In questi giorni abbiamo appreso la bella notizia di un uomo, Mattia Aguzzi, che ha salvato una bimba di 4 anni prendendola al volo mentre precipitava dal quinto piano di un palazzo. In questo caso ha prevalso l’istinto di Mattia, il quale non ha contestualizzato la sua azione alla realtà opportunistica di non esporsi a tale pericolo solo per salvare una bambina sconosciuta, rischiando egli stesso la vita. Non occorre una laurea in fisica per intuire la pericolosità dell’impatto che avrebbe provocato la bambina su di sé.

Però l’istinto ha prevalso ugualmente sull’intuizione.
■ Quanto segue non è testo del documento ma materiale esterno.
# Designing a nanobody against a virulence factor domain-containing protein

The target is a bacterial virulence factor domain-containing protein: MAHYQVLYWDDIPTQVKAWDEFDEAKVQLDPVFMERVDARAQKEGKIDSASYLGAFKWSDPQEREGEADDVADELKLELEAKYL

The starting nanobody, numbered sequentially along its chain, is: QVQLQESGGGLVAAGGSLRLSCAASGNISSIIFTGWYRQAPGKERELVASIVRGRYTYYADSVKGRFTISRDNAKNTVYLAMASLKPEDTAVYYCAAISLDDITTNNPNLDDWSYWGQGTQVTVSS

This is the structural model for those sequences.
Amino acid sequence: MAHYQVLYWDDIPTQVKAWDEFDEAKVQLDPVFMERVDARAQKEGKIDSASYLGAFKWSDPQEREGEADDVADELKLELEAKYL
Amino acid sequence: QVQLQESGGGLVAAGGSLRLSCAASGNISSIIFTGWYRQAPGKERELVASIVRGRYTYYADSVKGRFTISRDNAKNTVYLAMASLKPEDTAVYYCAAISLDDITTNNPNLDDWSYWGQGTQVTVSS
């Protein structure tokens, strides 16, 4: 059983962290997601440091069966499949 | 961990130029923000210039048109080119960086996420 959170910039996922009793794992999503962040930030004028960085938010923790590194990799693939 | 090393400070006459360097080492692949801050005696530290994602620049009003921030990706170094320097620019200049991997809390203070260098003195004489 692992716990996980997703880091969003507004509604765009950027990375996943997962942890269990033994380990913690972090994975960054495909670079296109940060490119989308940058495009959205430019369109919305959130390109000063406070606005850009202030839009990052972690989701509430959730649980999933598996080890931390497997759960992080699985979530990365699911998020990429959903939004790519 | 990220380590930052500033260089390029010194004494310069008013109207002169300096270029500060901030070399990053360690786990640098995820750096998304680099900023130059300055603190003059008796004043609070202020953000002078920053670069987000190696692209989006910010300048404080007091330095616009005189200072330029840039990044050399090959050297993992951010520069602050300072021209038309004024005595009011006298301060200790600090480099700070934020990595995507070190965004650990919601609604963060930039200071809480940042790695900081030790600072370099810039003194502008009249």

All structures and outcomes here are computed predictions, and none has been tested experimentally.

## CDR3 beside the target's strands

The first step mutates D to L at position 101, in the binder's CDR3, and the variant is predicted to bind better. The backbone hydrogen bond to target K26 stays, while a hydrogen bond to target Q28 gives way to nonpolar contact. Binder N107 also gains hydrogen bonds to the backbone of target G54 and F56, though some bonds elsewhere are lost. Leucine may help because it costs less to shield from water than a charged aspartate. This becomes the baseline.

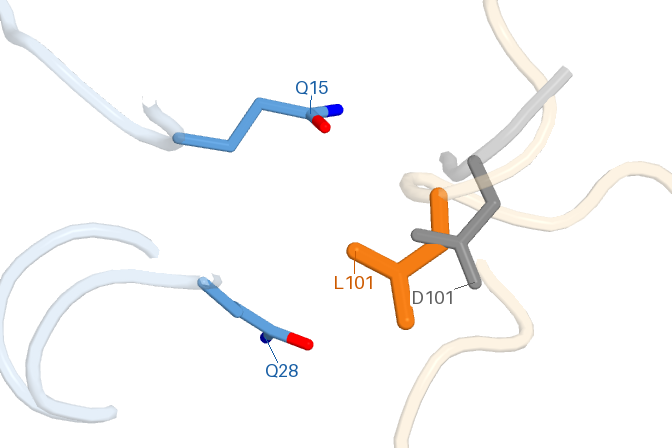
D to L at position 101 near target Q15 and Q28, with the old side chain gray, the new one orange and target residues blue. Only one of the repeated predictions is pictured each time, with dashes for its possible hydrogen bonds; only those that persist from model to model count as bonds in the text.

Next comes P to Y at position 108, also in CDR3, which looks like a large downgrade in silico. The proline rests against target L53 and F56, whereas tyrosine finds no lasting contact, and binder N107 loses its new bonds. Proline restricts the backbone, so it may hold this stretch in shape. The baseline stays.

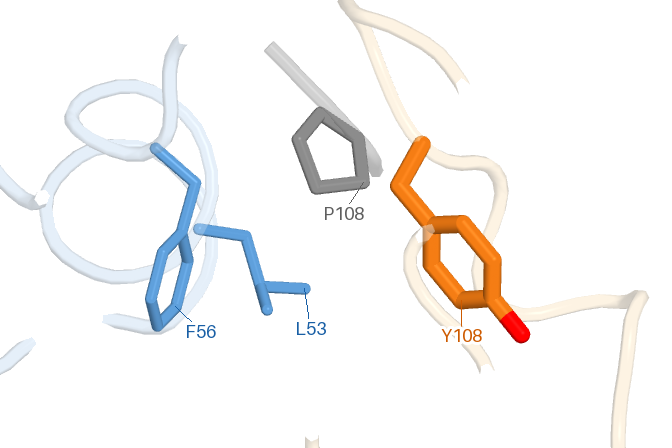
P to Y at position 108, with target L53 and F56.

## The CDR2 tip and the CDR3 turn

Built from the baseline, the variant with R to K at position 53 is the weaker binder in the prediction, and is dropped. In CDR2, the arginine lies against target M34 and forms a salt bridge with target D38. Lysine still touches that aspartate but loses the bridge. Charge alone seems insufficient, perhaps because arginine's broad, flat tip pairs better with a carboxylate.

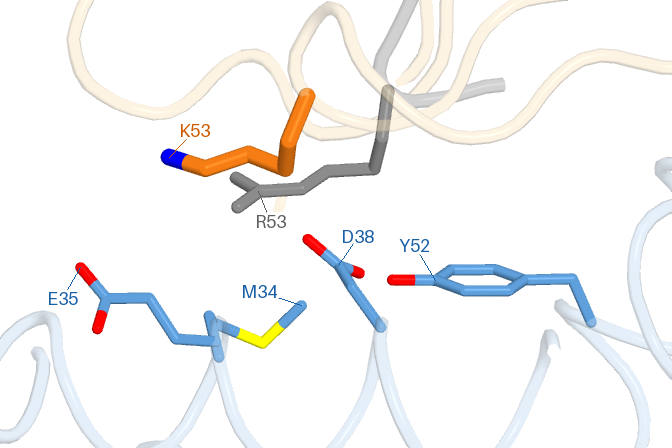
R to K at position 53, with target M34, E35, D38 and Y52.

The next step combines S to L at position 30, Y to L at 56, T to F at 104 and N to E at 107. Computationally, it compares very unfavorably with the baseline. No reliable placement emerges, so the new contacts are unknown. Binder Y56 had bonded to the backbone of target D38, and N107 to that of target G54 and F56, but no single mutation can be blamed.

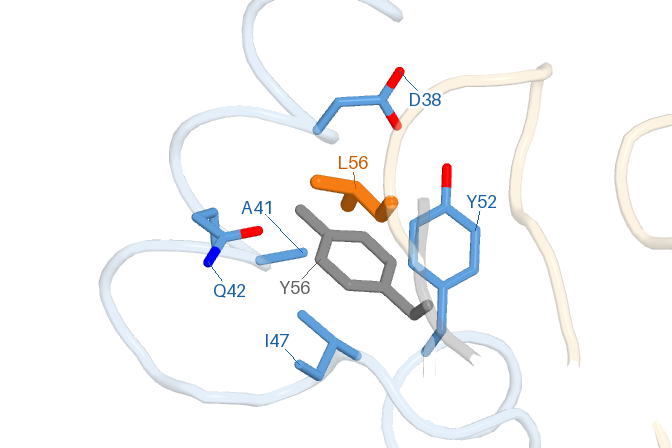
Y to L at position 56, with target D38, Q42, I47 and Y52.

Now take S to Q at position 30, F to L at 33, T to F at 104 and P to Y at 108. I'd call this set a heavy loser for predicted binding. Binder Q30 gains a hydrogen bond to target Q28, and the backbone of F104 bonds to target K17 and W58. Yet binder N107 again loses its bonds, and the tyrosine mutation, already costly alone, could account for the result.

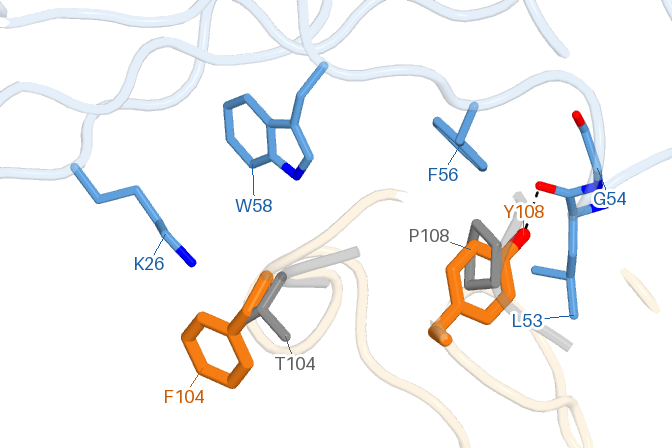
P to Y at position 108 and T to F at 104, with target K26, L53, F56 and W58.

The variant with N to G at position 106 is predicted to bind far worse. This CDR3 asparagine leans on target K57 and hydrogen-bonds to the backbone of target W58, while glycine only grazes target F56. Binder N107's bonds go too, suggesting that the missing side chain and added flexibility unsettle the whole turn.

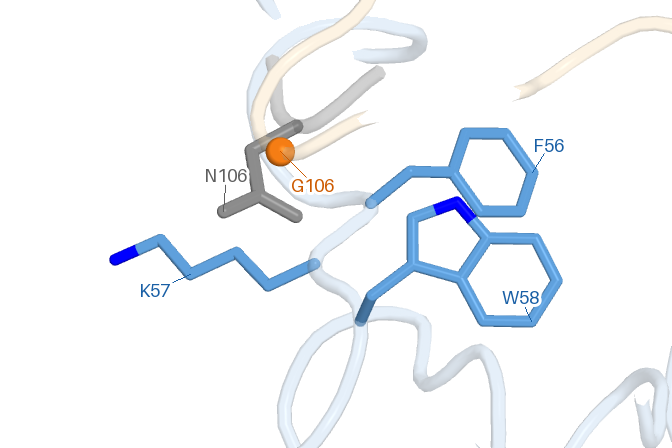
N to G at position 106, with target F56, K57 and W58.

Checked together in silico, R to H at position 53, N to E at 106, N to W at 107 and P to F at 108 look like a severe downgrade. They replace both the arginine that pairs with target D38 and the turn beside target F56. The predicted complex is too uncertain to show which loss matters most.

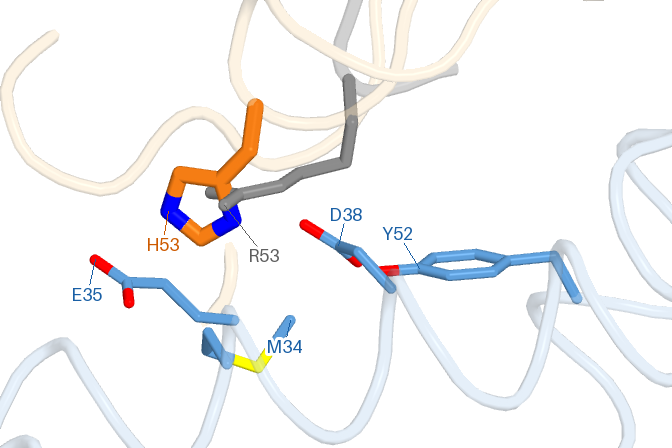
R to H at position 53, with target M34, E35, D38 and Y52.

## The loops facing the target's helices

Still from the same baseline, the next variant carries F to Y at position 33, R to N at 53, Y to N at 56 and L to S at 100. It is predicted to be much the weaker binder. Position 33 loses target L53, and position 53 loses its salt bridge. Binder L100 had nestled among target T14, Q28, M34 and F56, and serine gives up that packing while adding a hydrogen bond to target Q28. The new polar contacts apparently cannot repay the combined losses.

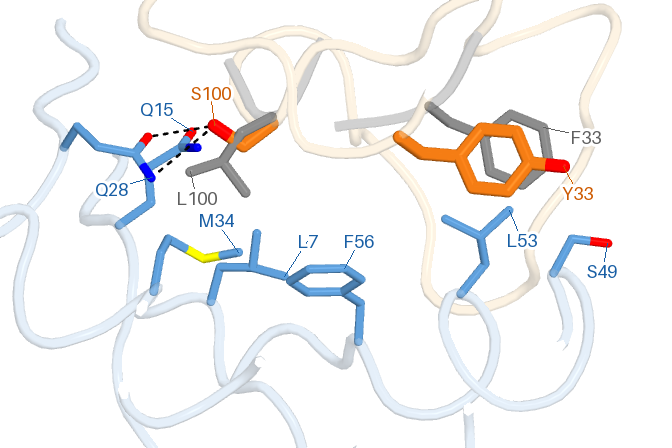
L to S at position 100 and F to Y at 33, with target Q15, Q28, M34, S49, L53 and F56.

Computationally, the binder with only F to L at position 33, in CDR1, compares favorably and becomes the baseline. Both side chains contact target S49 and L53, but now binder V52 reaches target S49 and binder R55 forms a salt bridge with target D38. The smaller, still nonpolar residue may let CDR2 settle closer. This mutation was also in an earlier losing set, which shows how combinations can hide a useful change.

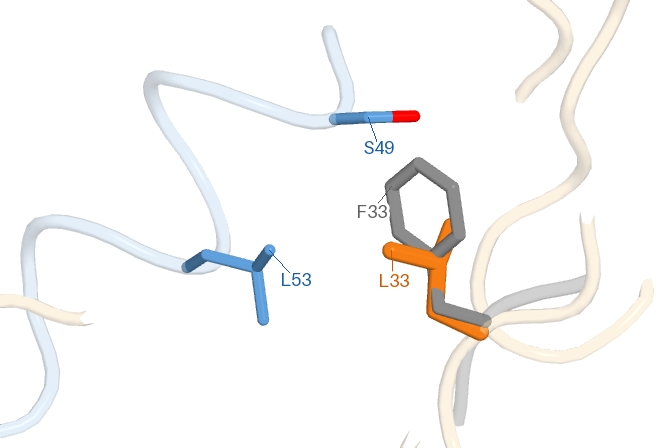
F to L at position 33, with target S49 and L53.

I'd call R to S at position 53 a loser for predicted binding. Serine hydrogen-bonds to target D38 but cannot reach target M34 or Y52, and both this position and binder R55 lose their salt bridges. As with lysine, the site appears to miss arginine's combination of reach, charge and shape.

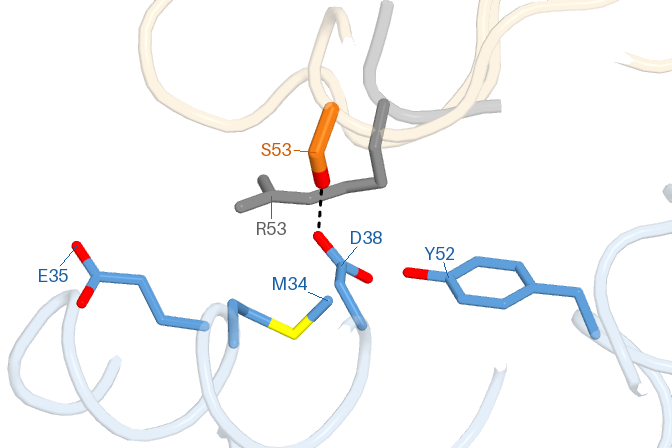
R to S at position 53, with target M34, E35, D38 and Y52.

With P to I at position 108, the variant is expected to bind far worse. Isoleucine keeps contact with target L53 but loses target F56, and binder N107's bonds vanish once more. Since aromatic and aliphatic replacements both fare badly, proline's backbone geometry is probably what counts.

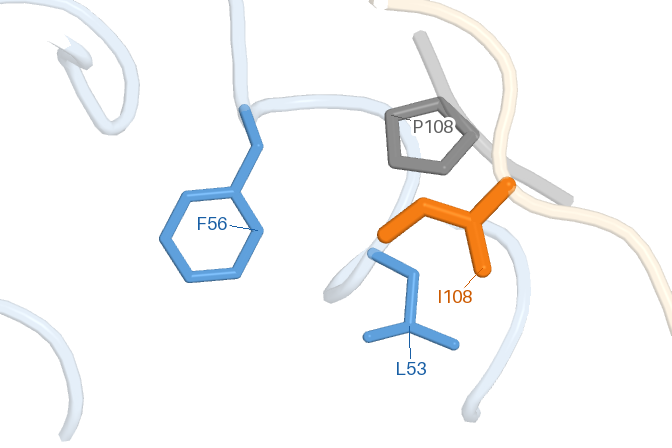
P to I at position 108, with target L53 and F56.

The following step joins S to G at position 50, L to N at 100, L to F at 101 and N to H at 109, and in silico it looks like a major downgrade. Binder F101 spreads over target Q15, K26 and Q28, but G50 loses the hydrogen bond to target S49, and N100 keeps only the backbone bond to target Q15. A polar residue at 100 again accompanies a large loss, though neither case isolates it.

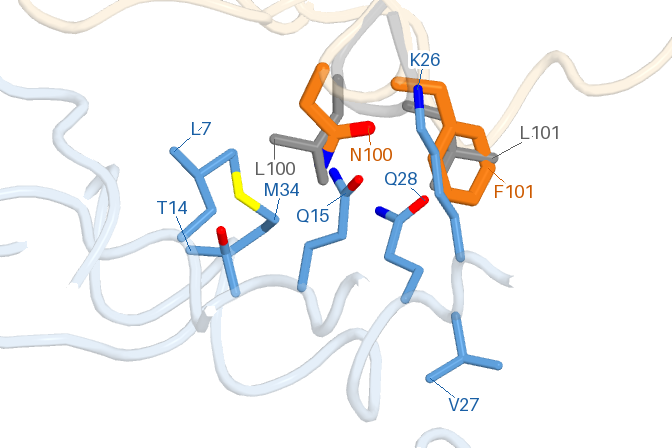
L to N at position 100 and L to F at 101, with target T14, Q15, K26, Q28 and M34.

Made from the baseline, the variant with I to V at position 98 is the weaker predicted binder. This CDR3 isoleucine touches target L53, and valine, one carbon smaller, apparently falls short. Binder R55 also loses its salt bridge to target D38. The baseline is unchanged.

Attimi in cui avrà osservato quei circa 12mt di altezza e intuito il resto, che a freddo possiamo provare anche a calcolare per bene. Da quell’altezza un qualunque corpo in caduta libera giunge alla velocità di circa 15m/s (55 km/h), e sapendo che tale corpo ha massa di circa 18kg (il peso medio di una bambina di quell’età) l’impatto secco su un suolo anelastico, quindi a decelerazione convenzionale di 0,1s (durata dell’impatto), avverrebbe con una forza pari a 2700 newton, che tradotto in massa sarebbero 270kg. Esito fatale praticamente certo. Ovviamente l’impatto non è stato così secco, considerata l’elasticità del corpo umano, e nel nostro caso del corpo di entrambi, oltre alla capacità di Mattia (istintiva o meno) di attutire ulteriormente l’impatto calibrando la resistenza e lasciandosi cadere/rotolare a sua volta. Diciamo che si potrebbe arrivare a una decelerazione di 0,25s, e il peso distribuito tra i due diverrebbe di circa 100 kg. Ancora troppo. Ma se la superficie d’impatto tra i due corpi è stata abbastanza ampia tale forza/massa è potuta “sgusciare” scorrendo e distribuendosi ulteriormente durante l’impatto stesso, fino a rimanere in gran parte assorbita da tutte queste dinamiche favorite da manovre più o meno consapevoli. Sono micro istanti, capacità istintiva, visione della traiettoria, e magari tanta fortuna. Grazie al cielo ci sono state, sapendo che né Mattia né la bimba hanno riportato traumi.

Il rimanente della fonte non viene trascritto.